#### [Problem requirements]
Please reproduce the lines of the records below from the one holding "That lysine is" through the one holding "## Tyr60→Ser and Glu67→Gln", inclusive, skipping all pictures.

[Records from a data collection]
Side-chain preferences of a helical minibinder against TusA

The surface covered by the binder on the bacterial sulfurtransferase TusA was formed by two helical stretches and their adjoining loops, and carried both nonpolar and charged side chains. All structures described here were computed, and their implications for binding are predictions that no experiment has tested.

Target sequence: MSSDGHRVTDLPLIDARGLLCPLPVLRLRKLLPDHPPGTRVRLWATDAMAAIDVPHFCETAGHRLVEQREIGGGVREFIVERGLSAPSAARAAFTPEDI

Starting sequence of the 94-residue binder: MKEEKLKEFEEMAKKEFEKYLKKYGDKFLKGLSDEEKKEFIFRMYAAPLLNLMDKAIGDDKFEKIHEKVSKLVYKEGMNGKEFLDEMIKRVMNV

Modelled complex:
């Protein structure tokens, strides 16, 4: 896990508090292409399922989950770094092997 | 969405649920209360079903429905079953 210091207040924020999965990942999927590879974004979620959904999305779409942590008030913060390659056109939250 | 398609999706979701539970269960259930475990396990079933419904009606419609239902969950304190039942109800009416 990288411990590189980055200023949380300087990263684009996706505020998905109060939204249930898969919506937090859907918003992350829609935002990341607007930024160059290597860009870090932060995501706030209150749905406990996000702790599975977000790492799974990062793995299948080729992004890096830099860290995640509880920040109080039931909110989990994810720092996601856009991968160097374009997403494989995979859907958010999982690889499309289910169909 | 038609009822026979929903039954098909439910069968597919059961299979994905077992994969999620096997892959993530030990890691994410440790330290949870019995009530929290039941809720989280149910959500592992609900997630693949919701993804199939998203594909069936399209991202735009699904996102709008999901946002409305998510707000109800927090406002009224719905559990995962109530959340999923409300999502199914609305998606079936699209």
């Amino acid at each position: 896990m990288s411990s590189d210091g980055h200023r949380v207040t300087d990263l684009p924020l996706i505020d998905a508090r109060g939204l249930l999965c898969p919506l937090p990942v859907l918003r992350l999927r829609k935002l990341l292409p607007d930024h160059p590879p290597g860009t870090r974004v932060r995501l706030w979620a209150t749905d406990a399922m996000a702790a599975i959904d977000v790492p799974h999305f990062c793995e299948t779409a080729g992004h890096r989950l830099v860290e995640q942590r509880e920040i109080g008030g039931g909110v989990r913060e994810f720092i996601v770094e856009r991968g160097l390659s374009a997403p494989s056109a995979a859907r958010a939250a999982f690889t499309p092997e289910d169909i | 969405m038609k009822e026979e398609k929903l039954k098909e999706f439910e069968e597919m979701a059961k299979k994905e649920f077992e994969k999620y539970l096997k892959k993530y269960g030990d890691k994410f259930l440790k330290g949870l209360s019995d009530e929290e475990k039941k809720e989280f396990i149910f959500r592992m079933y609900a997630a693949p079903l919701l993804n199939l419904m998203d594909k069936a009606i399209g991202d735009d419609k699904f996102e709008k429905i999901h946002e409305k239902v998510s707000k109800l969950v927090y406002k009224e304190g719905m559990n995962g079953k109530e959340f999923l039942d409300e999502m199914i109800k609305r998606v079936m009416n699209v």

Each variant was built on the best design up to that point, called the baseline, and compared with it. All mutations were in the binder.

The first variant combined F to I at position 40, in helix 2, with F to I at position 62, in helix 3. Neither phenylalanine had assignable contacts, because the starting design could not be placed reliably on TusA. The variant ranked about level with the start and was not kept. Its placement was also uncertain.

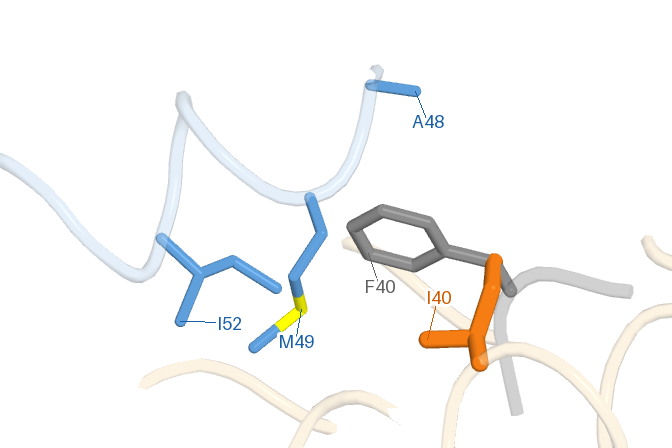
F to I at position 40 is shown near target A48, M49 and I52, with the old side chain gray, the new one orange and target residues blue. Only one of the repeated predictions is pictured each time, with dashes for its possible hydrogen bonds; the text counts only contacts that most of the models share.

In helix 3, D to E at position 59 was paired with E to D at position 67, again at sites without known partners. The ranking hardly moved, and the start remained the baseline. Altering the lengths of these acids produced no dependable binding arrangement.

==

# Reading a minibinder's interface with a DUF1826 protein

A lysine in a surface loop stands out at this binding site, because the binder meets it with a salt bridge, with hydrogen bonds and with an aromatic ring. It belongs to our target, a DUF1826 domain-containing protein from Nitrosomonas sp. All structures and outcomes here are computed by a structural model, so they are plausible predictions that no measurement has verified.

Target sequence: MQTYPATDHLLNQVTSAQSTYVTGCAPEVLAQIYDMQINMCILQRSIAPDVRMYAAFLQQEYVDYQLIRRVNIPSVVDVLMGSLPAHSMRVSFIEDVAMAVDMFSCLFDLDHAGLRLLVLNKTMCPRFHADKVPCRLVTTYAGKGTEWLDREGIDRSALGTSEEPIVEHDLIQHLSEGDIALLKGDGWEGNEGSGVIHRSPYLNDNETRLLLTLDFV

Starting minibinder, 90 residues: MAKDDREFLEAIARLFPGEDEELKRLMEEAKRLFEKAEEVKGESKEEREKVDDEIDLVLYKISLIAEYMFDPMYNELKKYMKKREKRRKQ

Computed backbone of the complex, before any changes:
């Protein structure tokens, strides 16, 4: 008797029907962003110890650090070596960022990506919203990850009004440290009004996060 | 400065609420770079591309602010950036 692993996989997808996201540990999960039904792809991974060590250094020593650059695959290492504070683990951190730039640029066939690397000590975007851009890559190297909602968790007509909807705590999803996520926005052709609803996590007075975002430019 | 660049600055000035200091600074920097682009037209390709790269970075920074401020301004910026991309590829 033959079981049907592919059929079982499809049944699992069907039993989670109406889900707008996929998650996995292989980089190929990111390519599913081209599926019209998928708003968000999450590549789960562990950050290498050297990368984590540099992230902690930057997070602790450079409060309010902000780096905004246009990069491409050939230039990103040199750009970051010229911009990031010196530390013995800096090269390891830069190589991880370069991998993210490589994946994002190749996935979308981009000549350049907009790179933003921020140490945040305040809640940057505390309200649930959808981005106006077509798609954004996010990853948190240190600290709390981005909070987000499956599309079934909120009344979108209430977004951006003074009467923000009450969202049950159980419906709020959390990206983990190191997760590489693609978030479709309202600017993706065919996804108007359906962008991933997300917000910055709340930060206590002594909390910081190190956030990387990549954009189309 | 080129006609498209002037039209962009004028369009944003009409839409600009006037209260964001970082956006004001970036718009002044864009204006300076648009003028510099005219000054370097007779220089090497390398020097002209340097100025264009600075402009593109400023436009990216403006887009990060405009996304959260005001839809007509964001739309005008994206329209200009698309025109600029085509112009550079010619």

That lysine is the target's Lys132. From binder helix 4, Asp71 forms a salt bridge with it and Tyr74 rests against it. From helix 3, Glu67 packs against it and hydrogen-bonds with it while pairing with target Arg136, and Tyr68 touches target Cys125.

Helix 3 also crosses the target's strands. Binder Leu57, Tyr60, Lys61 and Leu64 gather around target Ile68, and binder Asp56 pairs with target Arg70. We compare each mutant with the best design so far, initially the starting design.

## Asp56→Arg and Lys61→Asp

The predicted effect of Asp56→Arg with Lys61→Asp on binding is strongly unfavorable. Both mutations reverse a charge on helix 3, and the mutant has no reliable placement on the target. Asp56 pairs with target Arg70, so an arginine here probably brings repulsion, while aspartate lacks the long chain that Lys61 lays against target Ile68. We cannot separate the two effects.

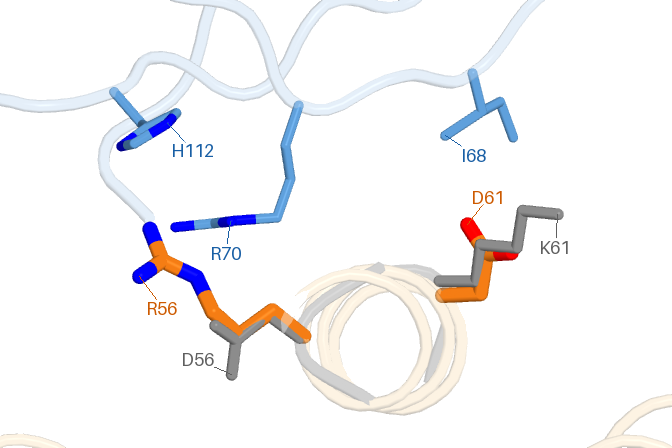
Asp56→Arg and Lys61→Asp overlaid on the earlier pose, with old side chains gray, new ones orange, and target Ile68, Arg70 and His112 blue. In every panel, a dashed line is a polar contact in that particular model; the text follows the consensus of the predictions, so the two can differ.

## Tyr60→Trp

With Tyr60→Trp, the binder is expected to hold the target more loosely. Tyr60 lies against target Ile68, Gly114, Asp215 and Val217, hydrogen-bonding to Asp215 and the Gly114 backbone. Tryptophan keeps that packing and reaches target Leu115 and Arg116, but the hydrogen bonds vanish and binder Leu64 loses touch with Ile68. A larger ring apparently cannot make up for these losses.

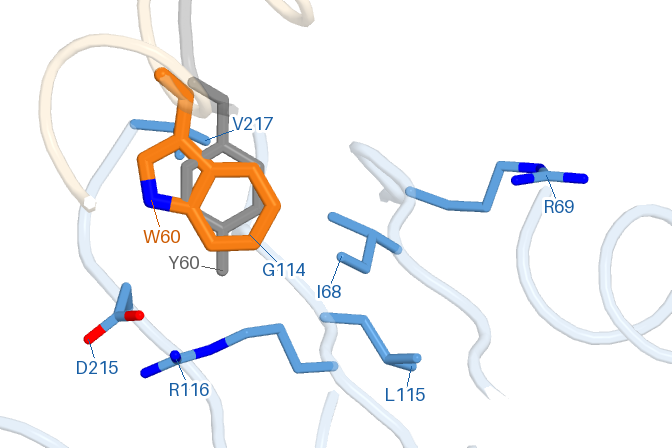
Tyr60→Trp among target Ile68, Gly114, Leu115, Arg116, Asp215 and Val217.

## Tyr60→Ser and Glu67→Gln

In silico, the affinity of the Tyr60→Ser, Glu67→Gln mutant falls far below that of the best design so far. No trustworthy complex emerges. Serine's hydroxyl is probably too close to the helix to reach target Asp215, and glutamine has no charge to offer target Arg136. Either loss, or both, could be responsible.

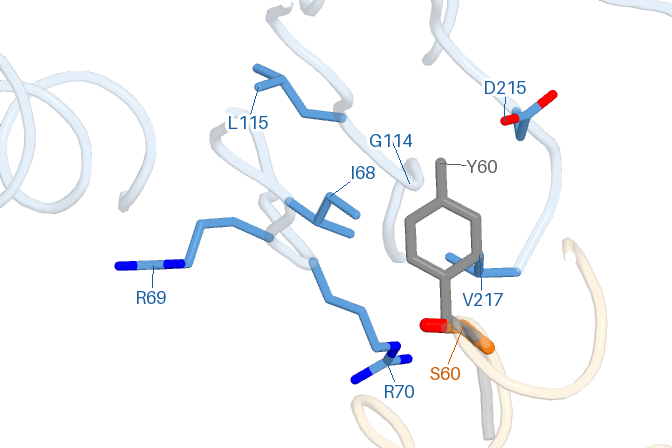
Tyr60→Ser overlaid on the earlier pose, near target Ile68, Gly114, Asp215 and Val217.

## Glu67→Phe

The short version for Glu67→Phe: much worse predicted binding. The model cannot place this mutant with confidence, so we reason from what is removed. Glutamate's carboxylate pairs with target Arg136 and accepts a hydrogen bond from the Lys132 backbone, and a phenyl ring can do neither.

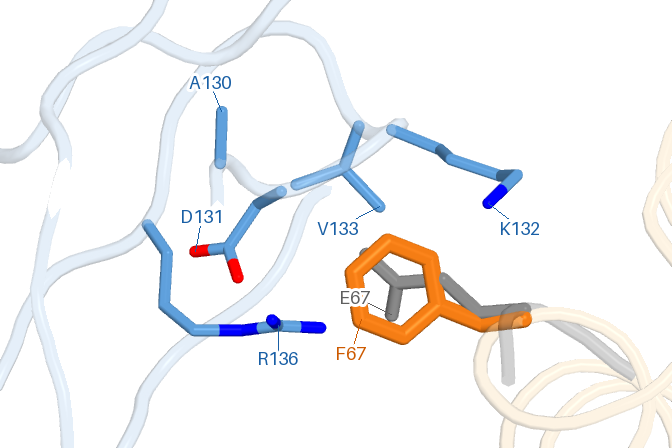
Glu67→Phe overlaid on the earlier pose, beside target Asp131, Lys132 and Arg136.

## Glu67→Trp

#### [Task answer]
That lysine is the target's Lys132. From binder helix 4, Asp71 forms a salt bridge with it and Tyr74 rests against it. From helix 3, Glu67 packs against it and hydrogen-bonds with it while pairing with target Arg136, and Tyr68 touches target Cys125.

Helix 3 also crosses the target's strands. Binder Leu57, Tyr60, Lys61 and Leu64 gather around target Ile68, and binder Asp56 pairs with target Arg70. We compare each mutant with the best design so far, initially the starting design.

## Asp56→Arg and Lys61→Asp

The predicted effect of Asp56→Arg with Lys61→Asp on binding is strongly unfavorable. Both mutations reverse a charge on helix 3, and the mutant has no reliable placement on the target. Asp56 pairs with target Arg70, so an arginine here probably brings repulsion, while aspartate lacks the long chain that Lys61 lays against target Ile68. We cannot separate the two effects.

Asp56→Arg and Lys61→Asp overlaid on the earlier pose, with old side chains gray, new ones orange, and target Ile68, Arg70 and His112 blue. In every panel, a dashed line is a polar contact in that particular model; the text follows the consensus of the predictions, so the two can differ.

## Tyr60→Trp

With Tyr60→Trp, the binder is expected to hold the target more loosely. Tyr60 lies against target Ile68, Gly114, Asp215 and Val217, hydrogen-bonding to Asp215 and the Gly114 backbone. Tryptophan keeps that packing and reaches target Leu115 and Arg116, but the hydrogen bonds vanish and binder Leu64 loses touch with Ile68. A larger ring apparently cannot make up for these losses.

Tyr60→Trp among target Ile68, Gly114, Leu115, Arg116, Asp215 and Val217.

## Tyr60→Ser and Glu67→Gln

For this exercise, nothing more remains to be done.